David T. Lewis lewis at mail.msen.com
Mon Jan 6 04:51:02 UTC 2003


On Sun, Jan 05, 2003 at 02:39:23PM +0300, Lex Spoon wrote:
> 
> The only bad part of the DateAndTime is that the support for getting a
> timestamp-plus-offset from the OS never got put into the main
> distribution of the ANSI patches.  This is extremely simple, but you do
> have to add a primitive to the VM.  The primitive is even quite
> portable: gettimeofday() provides all that you need, and this function
> is probably widely available.  The primitive simply returns both the
> local time and the UTC time, which can be conveniently encoded as two or
> four integers (I forget how many).  I even coded this up once, but it
> never gained much interest for some reason.

I saved the code if anyone wants it.

> Also, the ANSI patches do not include much support for real timezone
> calculations.  For example, they don't let you convert a UTC time to an
> eastern US time.  However, note that this kind of calculation is quite
> tough.  

A dumb time zone representation which just knows about its current
UTC offset is probably adequate for most purposes. As you say, doing it
right is rather complicated.
 
> At the least, a package supporting this stuff should probably restrict
> itself to the timezone that the machine is running in; every country in
> the world is allowed to have its own timezone regulations, and so
> dealing with arbitrary timezones sounds quite tough.  As a practical
> Unix example, consider curses and its termcap database.  It's hard to
> keep the databases up to date on every machine you use, and ultimately
> you even run into people using a string like "xterm" to mean different
> things!  Timezone databases would likely have similar problems, even
> though they are more carefully regulated.

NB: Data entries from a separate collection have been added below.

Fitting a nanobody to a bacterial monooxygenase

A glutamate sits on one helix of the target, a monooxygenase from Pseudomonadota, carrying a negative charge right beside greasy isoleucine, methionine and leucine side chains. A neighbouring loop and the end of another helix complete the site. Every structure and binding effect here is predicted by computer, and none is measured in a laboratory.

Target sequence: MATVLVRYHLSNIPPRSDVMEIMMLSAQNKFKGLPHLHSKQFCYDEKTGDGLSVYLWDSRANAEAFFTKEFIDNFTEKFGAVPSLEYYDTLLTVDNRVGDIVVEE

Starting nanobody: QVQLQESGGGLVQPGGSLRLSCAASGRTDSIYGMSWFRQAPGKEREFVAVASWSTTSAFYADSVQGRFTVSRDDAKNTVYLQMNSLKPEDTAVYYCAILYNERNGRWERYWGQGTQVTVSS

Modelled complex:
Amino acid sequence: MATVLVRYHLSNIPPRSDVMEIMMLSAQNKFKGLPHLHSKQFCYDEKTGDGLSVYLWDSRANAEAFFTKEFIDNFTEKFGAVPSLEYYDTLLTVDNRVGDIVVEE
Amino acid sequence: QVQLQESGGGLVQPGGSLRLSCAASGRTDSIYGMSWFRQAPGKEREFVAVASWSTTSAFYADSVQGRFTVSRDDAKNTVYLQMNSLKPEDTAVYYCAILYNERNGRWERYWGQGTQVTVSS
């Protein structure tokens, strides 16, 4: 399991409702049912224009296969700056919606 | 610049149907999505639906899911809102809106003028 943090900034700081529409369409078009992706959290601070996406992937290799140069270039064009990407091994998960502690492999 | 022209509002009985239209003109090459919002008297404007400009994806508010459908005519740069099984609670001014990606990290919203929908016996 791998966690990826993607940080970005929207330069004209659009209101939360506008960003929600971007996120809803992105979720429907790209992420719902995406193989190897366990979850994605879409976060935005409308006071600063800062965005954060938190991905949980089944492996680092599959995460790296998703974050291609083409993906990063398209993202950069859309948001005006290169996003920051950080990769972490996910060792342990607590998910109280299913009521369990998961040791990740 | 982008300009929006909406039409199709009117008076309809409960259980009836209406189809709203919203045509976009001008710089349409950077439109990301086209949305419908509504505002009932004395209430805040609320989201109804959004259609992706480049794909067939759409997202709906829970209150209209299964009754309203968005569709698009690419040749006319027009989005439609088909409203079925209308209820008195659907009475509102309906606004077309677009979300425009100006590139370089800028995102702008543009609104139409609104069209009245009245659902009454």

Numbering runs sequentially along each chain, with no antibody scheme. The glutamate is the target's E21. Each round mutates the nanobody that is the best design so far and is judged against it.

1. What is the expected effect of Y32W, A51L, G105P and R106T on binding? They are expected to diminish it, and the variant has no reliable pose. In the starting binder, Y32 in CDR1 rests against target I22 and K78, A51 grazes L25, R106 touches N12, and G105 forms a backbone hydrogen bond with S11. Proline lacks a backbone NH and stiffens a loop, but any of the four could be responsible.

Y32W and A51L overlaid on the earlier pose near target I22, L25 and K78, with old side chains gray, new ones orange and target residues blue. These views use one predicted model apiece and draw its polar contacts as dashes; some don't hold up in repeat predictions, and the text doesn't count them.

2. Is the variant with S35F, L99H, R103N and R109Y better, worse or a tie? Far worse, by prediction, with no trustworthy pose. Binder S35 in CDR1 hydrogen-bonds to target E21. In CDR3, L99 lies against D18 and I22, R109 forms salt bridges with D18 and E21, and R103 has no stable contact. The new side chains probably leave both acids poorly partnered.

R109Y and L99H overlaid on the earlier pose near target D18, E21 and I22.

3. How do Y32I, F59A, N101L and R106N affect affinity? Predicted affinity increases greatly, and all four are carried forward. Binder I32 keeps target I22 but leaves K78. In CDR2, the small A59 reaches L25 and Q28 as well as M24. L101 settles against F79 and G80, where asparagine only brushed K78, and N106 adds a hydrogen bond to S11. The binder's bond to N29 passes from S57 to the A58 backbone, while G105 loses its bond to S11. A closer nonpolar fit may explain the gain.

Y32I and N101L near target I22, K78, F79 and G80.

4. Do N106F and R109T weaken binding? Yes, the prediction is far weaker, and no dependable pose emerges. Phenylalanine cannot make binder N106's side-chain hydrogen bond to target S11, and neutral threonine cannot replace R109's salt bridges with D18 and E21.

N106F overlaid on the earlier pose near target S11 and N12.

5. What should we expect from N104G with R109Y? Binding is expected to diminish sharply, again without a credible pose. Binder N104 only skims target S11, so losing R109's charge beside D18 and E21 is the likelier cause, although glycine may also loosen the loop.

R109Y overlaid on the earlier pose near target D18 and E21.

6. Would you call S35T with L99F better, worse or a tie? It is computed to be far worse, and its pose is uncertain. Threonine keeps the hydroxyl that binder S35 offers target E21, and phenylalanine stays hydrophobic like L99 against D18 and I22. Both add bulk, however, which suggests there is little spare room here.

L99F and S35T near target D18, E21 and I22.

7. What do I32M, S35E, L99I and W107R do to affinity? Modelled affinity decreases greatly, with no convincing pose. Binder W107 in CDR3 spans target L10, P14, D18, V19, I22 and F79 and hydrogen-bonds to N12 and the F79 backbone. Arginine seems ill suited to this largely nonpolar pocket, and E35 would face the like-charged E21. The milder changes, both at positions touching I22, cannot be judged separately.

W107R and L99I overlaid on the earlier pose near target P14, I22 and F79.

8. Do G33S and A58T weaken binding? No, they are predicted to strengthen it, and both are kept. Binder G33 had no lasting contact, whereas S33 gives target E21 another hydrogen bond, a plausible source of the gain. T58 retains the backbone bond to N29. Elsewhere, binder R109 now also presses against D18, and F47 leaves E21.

Agreed. A time zone database is necessarily rather large, and should
be loaded only in images that need it, such as an image running a web
application. Of course, a community minded person might want to make
it available as a service on the net that any Smalltalk image could
query.  Come to think of it, that would make a nice student project
at a university which uses Squeak.

> I'd be happy to be shown otherwise--ie, that there is a timezone package
> floating around which has tons of support, as opposed to just reading in
> the raw database from disk.  If someone has worked out some thorough
> timezone calculation for Smalltalk, that would certainly be excellent. 
> (Though I'd still wonder how often it is useful, as compared to the
> simple UTC-plus-offset).

Keeping the database up to date is awkward if everyone has their own
copy of the database. Again, a network based service would be nice.
The calculation part is not bad, and I think I've got it worked out
pretty well in TimeZoneDatabase (available on SqueakMap).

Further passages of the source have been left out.